In general, there were no differences in the total number of viruses isolated in each area. This could be attributed to the same periods of sampling and to the roughly equal number of children living in rural and urban areas in both groups. The presence of viruses was not related to symptoms, as the children were generally in good health during the sampling period. The most commonly isolated virus in our study was HBoV, and it was the most prevalent in the first and third sampling periods. However, it was second to RSV and rhinovirus in the second and fourth periods, which were epidemic seasons for those two viruses 11, 12. The bocavirus was also found to be persistently present in many children, much more so than the rest of the viruses. This is consistent with previous works suggesting prolonged persistence and shedding of bocavirus from the nasopharyngeal secretions in asymptomatic children 13, 14. Living in an urban environment was found to facilitate the persistence of bocavirus and, to the best of our knowledge, this is the first time that this relation has been described. It is already known that exposure to air pollution has been linked to childhood respiratory disease and increased hospitalisation from viral causes. So the phenomenon of repeatedly detecting the bocavirus could probably be partly attributed to the higher levels of air pollution and especially to traffic‐derived particulate matter, as it has already been described for other viruses 15, 16, 17. Apart from bocavirus, the rest of the viruses were isolated in relatively small numbers. The resultant small sample sizes may have prevented our results from showing significant differences in the distributions of other viruses between urban and rural areas. In the analysis, we did not take into account the potential confounding role of indoor air pollution parameters, especially second‐hand tobacco smoking, and we consider that this was an important limitation of our study. We did not measure viral load with quantitative PCR or use antibody assays in paired sera so we were not able to study how the bocavirus, or the other viruses, declined so that we could further clarify their role as respiratory pathogens. Likewise, we could not exclude the possibility of reinfection as the cause of the repetitive detection of the bocavirus.
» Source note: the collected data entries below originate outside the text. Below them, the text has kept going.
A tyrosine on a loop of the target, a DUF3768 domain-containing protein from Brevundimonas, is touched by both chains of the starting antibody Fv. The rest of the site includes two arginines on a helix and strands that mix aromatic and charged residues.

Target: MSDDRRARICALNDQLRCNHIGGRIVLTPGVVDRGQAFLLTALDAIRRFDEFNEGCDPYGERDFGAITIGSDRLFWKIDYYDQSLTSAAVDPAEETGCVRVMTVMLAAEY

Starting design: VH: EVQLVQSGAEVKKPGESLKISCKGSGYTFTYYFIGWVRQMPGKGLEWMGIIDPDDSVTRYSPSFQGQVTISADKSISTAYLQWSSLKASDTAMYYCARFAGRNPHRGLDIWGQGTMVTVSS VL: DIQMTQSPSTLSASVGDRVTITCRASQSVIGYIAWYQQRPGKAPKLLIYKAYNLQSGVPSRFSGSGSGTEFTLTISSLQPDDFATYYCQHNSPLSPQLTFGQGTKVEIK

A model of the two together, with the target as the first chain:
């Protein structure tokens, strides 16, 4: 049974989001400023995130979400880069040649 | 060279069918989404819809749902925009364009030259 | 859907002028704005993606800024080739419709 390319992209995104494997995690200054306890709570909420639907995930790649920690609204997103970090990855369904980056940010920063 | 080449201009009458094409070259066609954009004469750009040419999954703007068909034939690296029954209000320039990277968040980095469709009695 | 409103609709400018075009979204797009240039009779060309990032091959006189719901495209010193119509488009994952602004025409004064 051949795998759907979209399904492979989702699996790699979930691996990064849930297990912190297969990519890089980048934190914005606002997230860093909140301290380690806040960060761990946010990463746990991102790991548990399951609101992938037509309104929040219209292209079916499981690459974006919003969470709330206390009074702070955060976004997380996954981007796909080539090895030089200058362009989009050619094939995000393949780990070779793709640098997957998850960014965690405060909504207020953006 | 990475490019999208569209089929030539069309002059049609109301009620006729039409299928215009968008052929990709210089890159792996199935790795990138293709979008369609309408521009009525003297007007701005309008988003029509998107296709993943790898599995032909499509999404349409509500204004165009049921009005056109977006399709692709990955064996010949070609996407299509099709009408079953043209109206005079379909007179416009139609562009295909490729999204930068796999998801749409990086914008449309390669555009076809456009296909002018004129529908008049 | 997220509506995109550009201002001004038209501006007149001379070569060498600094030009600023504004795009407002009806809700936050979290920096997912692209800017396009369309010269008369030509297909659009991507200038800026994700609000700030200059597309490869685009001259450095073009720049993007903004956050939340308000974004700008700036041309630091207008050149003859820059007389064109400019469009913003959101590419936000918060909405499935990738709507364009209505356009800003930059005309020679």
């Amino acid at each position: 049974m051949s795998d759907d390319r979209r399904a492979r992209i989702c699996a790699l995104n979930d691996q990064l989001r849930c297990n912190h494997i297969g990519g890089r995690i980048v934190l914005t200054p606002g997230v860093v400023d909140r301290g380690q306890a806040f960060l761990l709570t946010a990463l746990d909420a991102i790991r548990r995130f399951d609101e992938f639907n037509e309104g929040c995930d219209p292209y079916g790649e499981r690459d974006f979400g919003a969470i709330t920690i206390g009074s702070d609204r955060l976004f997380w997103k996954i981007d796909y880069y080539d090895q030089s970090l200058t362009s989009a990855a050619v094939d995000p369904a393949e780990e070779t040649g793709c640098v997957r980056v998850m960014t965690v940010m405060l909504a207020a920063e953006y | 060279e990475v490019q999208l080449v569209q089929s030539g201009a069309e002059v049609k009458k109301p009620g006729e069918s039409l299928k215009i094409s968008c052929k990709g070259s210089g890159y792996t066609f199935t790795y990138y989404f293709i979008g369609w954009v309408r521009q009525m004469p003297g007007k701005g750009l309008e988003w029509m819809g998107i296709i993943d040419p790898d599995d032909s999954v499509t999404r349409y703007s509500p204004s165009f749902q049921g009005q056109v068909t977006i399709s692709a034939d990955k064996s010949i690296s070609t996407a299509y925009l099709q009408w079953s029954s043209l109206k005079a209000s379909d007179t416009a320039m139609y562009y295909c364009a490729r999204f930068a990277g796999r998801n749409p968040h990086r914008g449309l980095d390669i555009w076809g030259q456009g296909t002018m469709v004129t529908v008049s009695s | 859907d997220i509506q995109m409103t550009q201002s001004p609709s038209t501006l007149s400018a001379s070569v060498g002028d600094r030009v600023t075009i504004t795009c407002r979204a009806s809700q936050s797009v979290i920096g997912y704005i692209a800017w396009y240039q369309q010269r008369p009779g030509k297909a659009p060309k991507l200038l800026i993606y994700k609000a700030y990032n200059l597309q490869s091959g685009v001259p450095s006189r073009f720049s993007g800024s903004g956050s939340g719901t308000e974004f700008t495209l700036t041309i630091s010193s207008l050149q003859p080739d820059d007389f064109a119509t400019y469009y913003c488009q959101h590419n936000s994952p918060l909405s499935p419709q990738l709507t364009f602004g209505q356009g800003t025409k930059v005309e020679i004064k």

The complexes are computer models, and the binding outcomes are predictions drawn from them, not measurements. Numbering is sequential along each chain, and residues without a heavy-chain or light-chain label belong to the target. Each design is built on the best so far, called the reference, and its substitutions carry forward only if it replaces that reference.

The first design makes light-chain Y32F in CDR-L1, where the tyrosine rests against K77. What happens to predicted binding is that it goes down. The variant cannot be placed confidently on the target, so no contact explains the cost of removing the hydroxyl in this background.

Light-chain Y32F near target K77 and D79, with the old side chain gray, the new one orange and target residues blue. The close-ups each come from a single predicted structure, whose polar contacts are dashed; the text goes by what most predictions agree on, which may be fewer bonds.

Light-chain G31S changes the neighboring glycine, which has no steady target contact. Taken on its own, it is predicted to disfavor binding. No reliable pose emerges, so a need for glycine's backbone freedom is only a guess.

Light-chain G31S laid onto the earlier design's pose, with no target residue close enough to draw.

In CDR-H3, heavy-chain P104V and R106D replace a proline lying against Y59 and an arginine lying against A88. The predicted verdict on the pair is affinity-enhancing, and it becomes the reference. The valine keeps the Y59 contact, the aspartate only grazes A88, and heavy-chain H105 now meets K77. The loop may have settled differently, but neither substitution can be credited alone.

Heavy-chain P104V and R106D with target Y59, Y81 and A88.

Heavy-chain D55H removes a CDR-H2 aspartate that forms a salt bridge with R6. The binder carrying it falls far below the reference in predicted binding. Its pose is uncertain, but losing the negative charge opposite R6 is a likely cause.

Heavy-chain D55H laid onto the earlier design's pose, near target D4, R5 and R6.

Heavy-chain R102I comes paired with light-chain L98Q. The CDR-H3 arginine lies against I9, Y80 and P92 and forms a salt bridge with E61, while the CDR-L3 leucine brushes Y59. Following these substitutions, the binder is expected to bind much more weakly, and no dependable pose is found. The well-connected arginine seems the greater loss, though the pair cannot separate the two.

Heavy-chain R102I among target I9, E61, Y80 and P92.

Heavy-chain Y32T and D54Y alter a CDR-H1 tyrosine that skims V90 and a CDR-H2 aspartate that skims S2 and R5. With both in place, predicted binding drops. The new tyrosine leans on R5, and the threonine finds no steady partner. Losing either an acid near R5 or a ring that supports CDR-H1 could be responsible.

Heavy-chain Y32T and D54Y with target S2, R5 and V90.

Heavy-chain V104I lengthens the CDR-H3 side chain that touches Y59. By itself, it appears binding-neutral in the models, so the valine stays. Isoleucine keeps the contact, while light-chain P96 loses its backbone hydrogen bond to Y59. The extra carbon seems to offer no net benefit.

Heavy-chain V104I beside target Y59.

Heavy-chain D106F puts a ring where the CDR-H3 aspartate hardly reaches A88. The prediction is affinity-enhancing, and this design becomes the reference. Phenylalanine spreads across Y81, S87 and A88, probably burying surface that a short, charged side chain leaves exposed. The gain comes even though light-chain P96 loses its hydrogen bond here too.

Further limitations of our study were the absence of climatic conditions measurements and not having taken into account any preceding clinical symptoms.

Conclusion

Our findings suggest that although there were no substantive differences in the carriage of the majority of viruses in the upper airways of preschool‐aged children of two to five years of age, with respect to rural or urban residence, the urban environment could have had a promoting effect on the prolonged persistence of HBoV.